◆ To do: Report the count of lines below in which the string "Planctomicrobium" occurs; include nothing else.

◆ Listed records:
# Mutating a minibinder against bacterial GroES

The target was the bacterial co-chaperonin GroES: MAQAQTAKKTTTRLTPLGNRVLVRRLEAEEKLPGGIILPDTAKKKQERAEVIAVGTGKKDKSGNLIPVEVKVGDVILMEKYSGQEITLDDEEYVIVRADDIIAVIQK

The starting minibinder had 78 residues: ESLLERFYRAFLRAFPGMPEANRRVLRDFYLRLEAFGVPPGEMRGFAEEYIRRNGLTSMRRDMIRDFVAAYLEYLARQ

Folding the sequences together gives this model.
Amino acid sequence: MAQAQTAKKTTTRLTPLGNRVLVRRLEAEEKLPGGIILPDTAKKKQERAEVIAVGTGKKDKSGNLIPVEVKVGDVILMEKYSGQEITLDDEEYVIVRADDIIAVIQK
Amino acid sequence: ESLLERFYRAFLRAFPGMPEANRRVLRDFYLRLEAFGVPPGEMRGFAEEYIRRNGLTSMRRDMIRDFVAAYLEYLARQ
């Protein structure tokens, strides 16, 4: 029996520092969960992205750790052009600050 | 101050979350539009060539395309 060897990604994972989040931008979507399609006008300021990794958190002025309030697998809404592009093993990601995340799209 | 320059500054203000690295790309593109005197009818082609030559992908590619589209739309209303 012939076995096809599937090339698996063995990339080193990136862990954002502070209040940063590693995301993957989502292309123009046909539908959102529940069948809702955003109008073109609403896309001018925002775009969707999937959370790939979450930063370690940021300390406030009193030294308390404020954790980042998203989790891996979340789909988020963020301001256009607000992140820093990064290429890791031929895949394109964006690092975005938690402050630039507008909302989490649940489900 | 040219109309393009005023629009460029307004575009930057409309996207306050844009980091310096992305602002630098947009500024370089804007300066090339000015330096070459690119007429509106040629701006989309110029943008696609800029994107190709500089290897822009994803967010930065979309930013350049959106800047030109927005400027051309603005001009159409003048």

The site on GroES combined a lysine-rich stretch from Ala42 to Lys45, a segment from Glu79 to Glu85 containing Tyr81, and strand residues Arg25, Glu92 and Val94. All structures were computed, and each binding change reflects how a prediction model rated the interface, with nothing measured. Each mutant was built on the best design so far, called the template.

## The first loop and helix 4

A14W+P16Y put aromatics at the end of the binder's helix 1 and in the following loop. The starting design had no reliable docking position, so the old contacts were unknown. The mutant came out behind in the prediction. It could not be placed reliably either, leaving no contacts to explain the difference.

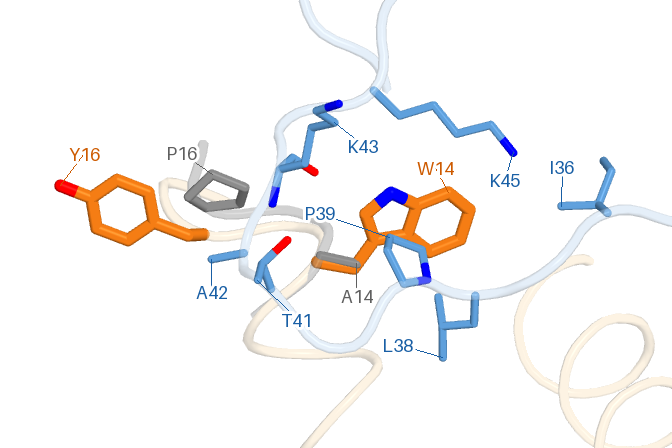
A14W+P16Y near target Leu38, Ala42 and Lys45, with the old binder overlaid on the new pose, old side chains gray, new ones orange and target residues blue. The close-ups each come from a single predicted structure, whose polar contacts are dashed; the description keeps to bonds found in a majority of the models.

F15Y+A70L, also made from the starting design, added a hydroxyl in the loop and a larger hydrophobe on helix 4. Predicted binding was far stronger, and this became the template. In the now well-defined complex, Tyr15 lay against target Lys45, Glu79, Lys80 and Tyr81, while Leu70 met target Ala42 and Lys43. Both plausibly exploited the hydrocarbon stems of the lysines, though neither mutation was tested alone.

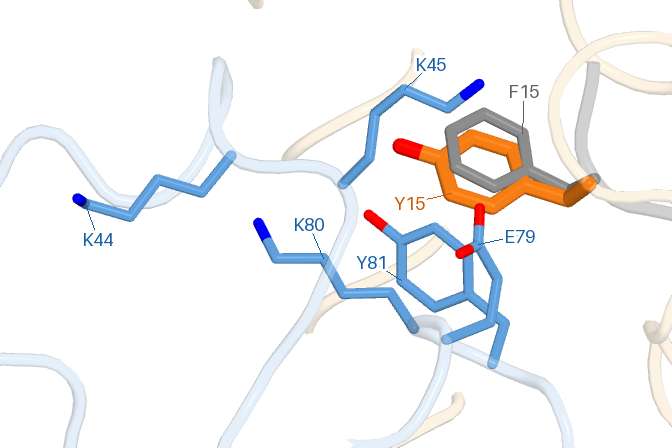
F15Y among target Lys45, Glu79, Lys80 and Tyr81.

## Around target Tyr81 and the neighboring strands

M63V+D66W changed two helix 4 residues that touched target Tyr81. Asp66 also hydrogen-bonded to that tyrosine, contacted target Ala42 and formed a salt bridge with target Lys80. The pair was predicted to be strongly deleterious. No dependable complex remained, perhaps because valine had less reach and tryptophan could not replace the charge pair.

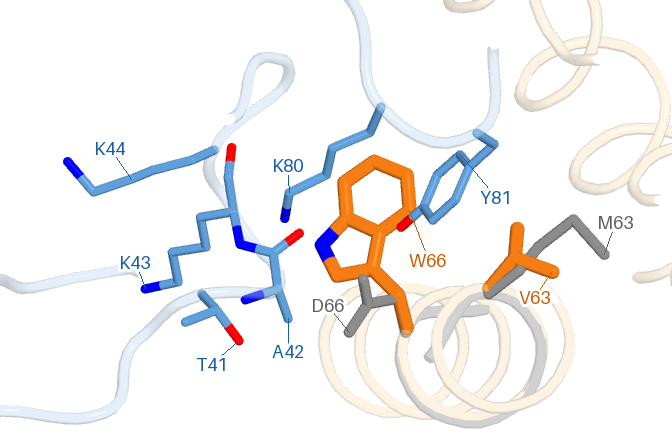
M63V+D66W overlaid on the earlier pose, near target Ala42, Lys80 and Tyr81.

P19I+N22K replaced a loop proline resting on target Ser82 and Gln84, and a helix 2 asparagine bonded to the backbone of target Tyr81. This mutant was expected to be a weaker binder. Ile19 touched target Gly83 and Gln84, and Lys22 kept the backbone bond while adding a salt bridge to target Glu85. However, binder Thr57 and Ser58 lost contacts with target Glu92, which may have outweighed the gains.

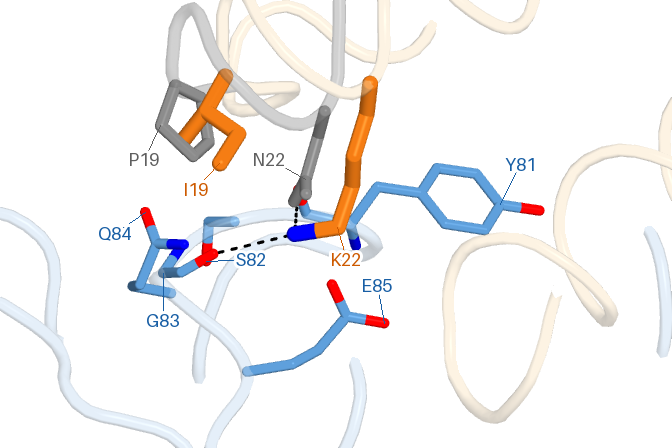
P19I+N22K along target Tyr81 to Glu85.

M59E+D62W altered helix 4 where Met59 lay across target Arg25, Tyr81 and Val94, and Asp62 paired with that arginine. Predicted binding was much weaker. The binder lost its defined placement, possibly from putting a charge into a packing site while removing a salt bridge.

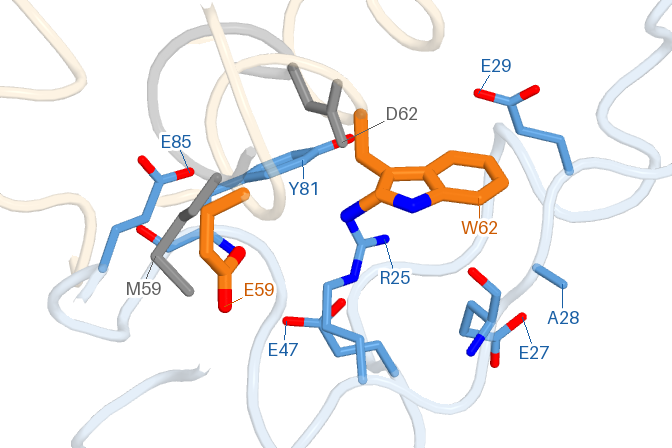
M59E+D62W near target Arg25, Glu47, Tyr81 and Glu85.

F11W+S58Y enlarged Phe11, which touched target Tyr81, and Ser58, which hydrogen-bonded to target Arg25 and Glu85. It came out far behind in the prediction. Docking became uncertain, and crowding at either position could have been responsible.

...

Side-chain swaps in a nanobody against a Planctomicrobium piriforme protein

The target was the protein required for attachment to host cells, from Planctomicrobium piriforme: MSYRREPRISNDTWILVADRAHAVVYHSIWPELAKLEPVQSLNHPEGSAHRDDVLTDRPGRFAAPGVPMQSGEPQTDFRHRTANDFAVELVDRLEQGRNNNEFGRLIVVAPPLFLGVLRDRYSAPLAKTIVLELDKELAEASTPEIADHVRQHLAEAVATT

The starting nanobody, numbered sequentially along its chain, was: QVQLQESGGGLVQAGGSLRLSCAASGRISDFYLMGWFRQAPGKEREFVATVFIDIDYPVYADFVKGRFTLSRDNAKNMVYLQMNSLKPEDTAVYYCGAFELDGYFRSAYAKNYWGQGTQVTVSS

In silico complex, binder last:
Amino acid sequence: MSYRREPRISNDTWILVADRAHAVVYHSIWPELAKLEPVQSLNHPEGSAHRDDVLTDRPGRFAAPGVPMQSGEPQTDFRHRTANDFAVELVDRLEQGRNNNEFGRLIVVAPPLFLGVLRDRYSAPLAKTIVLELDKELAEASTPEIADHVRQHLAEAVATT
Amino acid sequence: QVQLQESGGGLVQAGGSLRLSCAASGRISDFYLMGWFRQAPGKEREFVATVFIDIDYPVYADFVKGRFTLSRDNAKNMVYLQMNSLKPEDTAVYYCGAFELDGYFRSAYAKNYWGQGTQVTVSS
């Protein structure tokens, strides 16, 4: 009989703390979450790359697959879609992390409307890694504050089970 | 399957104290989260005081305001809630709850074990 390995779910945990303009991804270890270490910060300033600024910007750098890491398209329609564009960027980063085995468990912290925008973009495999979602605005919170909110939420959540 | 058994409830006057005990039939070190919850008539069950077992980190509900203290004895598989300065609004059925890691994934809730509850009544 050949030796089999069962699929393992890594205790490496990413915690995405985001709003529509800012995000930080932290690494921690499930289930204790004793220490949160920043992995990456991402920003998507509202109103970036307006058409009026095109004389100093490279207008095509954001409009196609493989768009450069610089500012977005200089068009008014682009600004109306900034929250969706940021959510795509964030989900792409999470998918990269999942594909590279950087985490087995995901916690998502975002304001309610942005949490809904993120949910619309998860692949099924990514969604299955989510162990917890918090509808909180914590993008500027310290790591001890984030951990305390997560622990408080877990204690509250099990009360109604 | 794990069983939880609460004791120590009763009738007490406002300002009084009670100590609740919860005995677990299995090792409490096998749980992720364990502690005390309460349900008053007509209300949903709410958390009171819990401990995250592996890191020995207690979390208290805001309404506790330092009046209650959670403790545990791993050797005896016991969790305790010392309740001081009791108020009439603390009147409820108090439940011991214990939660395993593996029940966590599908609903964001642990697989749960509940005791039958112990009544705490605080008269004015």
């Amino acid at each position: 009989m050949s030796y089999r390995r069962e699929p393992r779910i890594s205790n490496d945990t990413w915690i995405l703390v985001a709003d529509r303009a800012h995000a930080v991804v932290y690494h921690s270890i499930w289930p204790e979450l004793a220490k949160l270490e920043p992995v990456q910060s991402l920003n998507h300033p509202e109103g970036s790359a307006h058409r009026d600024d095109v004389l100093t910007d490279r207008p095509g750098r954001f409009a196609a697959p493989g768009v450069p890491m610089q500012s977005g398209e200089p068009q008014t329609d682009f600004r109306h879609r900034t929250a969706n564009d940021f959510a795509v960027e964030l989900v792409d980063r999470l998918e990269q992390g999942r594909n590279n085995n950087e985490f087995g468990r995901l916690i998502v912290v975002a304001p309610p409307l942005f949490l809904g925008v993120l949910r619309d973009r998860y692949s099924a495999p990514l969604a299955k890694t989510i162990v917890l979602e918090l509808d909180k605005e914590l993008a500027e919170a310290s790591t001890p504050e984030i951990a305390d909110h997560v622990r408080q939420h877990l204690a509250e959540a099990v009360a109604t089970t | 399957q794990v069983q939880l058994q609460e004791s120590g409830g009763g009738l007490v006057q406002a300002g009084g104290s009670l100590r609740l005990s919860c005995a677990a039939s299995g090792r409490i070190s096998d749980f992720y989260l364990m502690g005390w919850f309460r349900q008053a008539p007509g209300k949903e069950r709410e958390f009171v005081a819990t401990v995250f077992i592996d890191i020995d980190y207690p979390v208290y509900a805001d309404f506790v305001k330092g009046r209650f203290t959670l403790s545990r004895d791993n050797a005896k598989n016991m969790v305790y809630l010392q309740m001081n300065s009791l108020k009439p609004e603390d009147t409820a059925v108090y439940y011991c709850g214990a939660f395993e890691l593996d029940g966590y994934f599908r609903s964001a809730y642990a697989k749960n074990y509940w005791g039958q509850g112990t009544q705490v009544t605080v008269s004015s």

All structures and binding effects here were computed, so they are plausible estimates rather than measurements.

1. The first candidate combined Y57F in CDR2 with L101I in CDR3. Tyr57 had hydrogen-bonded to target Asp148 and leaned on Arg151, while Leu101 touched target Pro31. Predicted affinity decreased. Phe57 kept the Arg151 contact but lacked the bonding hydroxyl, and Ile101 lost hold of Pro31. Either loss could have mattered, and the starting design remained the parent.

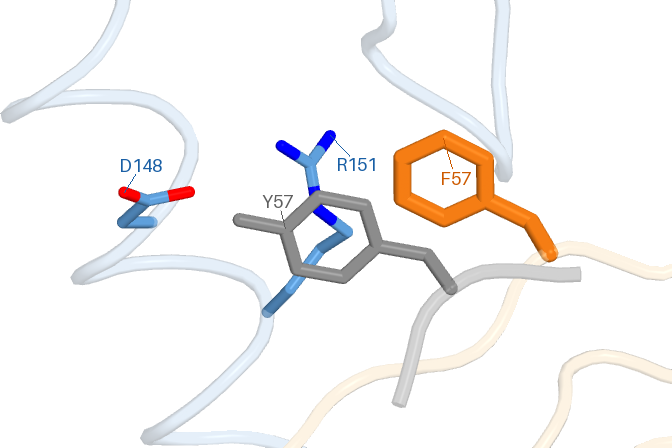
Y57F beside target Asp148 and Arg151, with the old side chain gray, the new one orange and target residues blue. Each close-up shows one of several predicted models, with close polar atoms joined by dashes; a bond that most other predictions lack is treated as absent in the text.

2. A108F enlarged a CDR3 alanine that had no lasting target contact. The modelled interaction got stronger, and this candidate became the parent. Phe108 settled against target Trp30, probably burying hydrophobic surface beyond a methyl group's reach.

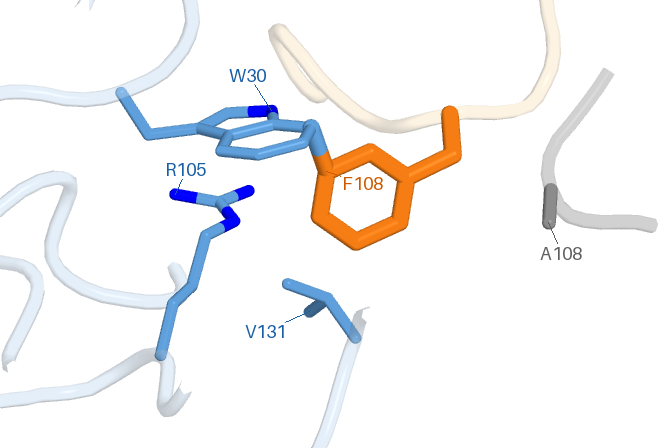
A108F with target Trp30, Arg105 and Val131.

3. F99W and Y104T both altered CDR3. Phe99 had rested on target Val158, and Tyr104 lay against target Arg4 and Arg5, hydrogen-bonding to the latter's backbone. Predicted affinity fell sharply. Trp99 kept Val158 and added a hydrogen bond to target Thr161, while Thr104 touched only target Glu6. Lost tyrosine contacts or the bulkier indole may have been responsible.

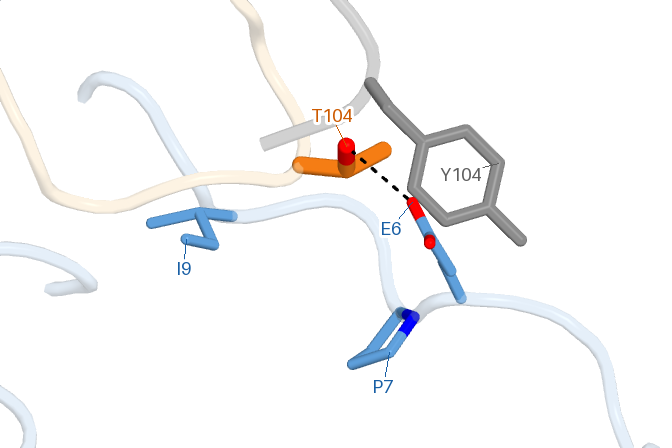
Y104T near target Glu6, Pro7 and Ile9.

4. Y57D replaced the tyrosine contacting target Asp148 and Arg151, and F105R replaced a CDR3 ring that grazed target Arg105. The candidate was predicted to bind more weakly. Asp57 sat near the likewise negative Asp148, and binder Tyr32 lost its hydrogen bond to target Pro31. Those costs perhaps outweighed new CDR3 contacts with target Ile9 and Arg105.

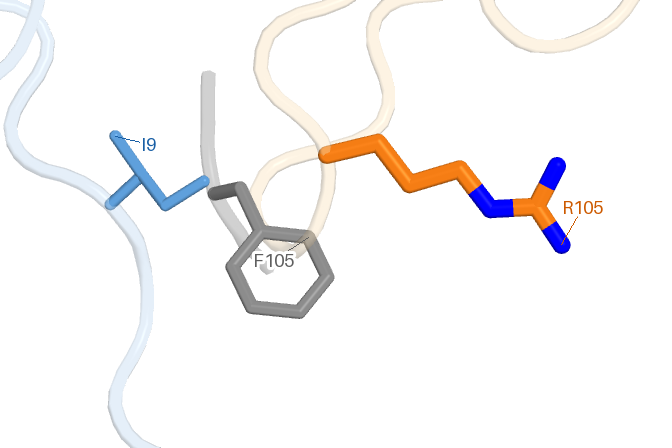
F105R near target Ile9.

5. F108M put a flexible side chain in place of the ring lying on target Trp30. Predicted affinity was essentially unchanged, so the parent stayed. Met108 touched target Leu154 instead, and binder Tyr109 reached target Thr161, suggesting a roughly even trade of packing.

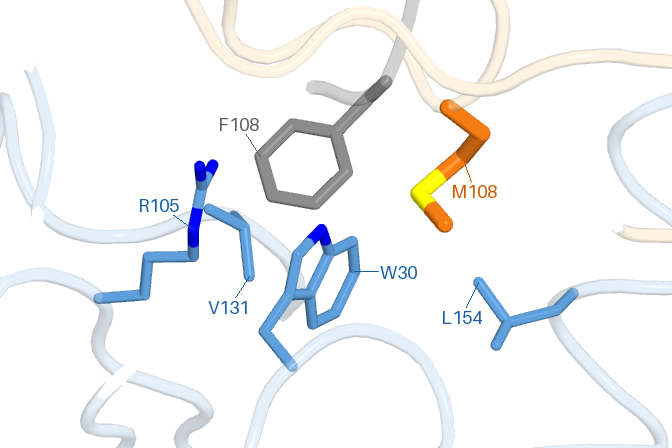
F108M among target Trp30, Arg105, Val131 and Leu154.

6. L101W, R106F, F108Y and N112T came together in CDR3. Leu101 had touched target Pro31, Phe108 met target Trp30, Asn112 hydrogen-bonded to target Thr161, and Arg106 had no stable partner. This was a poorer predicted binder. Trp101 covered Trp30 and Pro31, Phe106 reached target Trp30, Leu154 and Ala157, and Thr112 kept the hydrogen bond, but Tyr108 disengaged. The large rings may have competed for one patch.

◆ The completed task: 2